Copy out every line of the data where the word "candidate" is found.

=== DATA TO PROCESS ===
※

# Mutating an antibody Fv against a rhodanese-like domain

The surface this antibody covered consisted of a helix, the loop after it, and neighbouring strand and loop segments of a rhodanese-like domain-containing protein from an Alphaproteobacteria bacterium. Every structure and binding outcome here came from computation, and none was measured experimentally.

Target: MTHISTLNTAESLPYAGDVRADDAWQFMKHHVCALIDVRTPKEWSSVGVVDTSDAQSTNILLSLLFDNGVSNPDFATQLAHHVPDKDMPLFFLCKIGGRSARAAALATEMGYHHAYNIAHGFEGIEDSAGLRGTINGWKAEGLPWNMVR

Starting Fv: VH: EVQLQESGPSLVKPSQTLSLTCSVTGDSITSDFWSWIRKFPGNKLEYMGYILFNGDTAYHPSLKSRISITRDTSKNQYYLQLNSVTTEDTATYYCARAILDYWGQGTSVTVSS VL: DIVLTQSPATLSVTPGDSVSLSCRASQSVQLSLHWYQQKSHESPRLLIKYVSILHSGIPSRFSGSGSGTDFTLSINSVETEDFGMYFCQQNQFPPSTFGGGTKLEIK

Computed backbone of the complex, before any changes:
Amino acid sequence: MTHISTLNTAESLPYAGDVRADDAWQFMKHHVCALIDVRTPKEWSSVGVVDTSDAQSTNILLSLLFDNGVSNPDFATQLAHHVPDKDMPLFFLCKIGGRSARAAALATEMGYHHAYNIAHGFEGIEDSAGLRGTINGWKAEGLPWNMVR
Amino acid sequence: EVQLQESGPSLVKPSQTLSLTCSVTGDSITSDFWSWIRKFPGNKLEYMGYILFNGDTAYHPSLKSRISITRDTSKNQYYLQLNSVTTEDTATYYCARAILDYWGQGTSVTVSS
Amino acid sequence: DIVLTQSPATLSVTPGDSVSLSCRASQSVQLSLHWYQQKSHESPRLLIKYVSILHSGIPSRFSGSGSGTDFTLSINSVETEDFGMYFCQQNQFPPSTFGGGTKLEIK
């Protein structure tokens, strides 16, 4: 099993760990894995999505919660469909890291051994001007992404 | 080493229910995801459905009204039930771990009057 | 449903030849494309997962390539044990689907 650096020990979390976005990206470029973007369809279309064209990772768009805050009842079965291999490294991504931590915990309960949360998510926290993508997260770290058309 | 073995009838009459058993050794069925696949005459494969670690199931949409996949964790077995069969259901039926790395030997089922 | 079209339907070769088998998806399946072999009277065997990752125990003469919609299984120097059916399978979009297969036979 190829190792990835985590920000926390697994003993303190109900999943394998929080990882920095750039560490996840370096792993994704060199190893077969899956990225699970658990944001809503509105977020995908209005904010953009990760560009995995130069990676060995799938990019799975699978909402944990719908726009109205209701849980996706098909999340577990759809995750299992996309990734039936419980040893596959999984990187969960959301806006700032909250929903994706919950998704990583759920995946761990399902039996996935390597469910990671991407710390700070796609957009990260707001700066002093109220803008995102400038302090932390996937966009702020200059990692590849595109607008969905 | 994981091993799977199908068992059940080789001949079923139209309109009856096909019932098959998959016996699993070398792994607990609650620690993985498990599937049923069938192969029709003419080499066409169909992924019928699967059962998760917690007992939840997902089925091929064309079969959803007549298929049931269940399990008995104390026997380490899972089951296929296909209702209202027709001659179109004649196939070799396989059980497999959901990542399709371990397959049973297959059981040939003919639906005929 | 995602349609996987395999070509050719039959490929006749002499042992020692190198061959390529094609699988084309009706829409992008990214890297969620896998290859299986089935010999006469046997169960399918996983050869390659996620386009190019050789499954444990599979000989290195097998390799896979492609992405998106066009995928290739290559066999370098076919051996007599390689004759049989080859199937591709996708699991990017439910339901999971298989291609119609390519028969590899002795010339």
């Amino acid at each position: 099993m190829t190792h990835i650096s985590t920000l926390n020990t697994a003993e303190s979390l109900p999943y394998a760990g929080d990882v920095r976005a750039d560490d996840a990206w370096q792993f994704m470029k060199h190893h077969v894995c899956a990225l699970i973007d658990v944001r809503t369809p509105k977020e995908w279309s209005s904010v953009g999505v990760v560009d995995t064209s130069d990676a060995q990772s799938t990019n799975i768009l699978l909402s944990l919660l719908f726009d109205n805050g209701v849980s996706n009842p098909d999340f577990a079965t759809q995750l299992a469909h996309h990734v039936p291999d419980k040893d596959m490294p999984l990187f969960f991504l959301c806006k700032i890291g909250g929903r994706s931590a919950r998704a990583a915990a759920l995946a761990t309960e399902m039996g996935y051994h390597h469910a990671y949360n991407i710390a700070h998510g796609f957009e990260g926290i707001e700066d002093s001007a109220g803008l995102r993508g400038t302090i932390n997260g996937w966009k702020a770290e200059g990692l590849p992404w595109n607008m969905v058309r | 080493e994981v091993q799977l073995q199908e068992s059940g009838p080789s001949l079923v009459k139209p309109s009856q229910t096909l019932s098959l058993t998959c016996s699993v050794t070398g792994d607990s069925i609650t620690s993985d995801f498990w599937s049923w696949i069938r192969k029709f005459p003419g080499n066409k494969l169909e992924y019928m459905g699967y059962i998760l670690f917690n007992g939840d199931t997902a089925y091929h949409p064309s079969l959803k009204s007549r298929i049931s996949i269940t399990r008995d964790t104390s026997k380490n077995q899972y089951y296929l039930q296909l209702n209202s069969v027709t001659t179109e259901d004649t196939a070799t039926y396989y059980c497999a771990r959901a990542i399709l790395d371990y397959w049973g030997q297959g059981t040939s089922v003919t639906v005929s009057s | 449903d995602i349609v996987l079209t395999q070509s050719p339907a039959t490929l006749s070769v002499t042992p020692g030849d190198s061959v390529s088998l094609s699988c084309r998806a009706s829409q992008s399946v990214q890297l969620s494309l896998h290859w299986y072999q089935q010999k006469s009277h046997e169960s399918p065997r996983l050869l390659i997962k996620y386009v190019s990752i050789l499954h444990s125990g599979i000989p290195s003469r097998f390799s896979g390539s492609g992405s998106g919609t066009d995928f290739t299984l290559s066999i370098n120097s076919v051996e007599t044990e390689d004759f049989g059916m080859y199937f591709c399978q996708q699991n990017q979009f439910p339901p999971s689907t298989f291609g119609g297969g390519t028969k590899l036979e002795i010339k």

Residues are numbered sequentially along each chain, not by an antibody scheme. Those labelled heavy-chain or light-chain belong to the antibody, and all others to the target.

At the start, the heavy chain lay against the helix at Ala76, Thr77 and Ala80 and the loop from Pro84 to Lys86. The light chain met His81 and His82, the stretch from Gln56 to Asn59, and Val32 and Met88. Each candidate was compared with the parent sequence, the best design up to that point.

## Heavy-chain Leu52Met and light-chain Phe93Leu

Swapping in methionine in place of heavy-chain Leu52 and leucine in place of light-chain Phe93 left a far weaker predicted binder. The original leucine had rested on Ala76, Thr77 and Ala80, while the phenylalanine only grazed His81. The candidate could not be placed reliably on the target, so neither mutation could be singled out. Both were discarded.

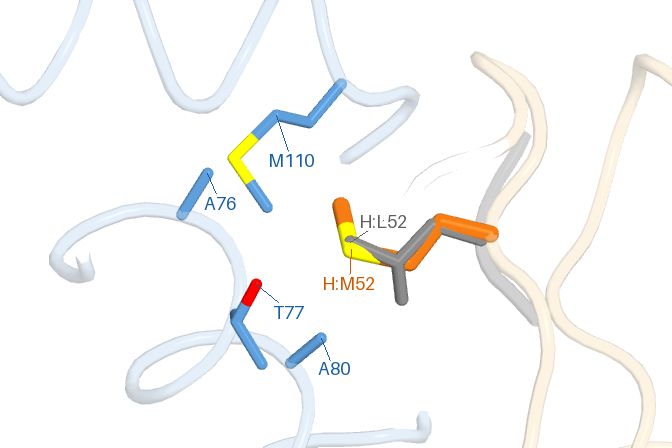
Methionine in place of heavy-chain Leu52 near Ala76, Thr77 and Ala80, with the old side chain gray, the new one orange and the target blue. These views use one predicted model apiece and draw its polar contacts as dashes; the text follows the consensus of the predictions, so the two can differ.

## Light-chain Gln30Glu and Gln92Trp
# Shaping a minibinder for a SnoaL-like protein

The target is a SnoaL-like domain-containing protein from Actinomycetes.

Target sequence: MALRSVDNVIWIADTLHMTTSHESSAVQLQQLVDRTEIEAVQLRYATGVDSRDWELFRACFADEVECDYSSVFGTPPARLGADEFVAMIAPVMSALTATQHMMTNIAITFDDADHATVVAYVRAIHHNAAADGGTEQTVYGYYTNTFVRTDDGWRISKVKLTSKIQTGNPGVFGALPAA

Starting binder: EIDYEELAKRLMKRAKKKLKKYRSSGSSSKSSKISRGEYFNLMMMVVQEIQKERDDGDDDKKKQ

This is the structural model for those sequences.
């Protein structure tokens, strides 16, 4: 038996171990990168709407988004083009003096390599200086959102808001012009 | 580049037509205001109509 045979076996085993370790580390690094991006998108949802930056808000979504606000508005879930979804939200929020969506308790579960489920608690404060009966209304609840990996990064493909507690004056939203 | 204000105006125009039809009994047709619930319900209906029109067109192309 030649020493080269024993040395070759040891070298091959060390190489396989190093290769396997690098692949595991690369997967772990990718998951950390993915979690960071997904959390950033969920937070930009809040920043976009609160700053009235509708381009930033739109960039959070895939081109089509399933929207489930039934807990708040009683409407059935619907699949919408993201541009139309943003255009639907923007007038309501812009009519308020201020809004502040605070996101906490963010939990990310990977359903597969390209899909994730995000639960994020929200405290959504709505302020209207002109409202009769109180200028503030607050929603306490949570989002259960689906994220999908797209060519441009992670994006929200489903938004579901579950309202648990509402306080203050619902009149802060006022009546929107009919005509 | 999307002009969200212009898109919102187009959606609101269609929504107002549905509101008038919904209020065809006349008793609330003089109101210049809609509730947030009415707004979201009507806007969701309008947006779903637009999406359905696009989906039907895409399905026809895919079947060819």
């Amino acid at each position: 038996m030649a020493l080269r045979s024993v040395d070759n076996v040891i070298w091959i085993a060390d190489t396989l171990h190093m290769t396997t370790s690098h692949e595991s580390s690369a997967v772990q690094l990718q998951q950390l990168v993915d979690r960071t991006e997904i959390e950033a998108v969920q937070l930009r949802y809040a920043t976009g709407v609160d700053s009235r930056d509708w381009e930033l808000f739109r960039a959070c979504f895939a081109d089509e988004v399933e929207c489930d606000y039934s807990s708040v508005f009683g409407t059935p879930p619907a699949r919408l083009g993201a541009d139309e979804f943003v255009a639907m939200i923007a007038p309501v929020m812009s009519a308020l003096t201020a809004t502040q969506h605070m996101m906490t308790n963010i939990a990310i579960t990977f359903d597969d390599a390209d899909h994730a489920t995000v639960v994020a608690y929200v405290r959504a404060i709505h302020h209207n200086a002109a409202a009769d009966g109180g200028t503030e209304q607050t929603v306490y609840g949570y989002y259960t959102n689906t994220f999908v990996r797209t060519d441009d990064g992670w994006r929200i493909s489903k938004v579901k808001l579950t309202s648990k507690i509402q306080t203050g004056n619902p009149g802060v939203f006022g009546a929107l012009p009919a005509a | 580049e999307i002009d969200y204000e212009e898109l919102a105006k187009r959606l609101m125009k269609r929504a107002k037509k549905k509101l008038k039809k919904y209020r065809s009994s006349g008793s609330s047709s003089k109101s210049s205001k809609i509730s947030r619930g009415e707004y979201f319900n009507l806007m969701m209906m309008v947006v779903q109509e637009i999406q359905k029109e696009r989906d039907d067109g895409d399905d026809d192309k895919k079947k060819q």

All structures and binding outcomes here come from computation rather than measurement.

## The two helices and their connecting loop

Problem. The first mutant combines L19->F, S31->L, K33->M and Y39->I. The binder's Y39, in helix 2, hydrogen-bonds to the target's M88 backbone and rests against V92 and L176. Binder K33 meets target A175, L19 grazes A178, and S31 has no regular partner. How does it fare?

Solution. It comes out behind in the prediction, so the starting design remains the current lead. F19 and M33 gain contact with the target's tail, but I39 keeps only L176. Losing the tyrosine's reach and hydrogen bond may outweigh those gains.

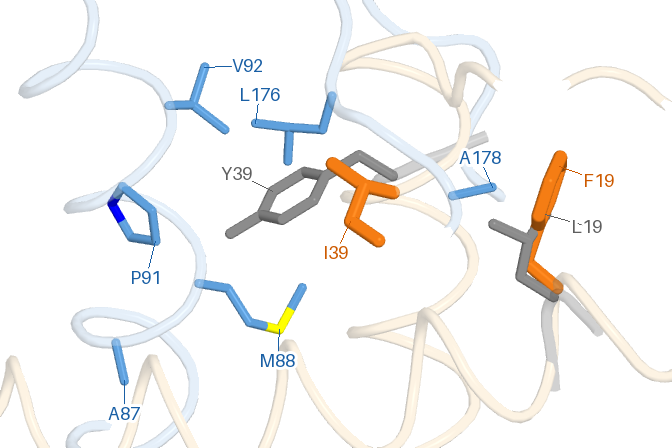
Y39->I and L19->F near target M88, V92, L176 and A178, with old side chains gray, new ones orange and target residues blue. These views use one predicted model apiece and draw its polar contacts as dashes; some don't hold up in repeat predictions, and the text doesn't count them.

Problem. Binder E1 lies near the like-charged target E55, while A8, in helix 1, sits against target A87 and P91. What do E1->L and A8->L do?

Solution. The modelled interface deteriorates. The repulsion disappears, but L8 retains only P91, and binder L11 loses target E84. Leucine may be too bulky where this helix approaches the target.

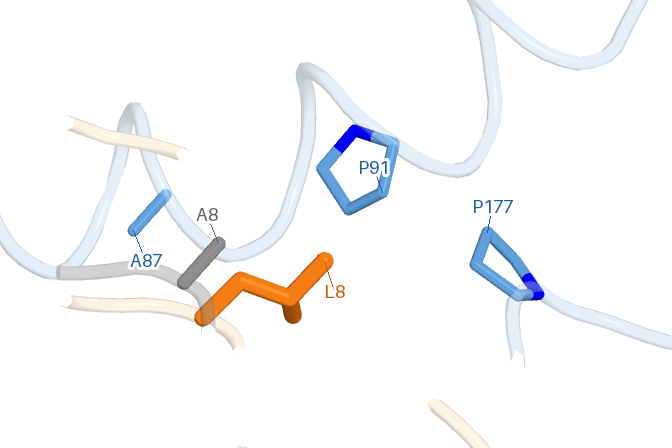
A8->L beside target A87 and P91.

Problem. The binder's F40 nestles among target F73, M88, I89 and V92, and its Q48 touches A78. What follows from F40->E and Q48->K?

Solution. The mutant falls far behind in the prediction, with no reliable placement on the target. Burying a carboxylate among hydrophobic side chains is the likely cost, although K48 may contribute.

※

=== TASK RESULT ===
At the start, the heavy chain lay against the helix at Ala76, Thr77 and Ala80 and the loop from Pro84 to Lys86. The light chain met His81 and His82, the stretch from Gln56 to Asn59, and Val32 and Met88. Each candidate was compared with the parent sequence, the best design up to that point.
Swapping in methionine in place of heavy-chain Leu52 and leucine in place of light-chain Phe93 left a far weaker predicted binder. The original leucine had rested on Ala76, Thr77 and Ala80, while the phenylalanine only grazed His81. The candidate could not be placed reliably on the target, so neither mutation could be singled out. Both were discarded.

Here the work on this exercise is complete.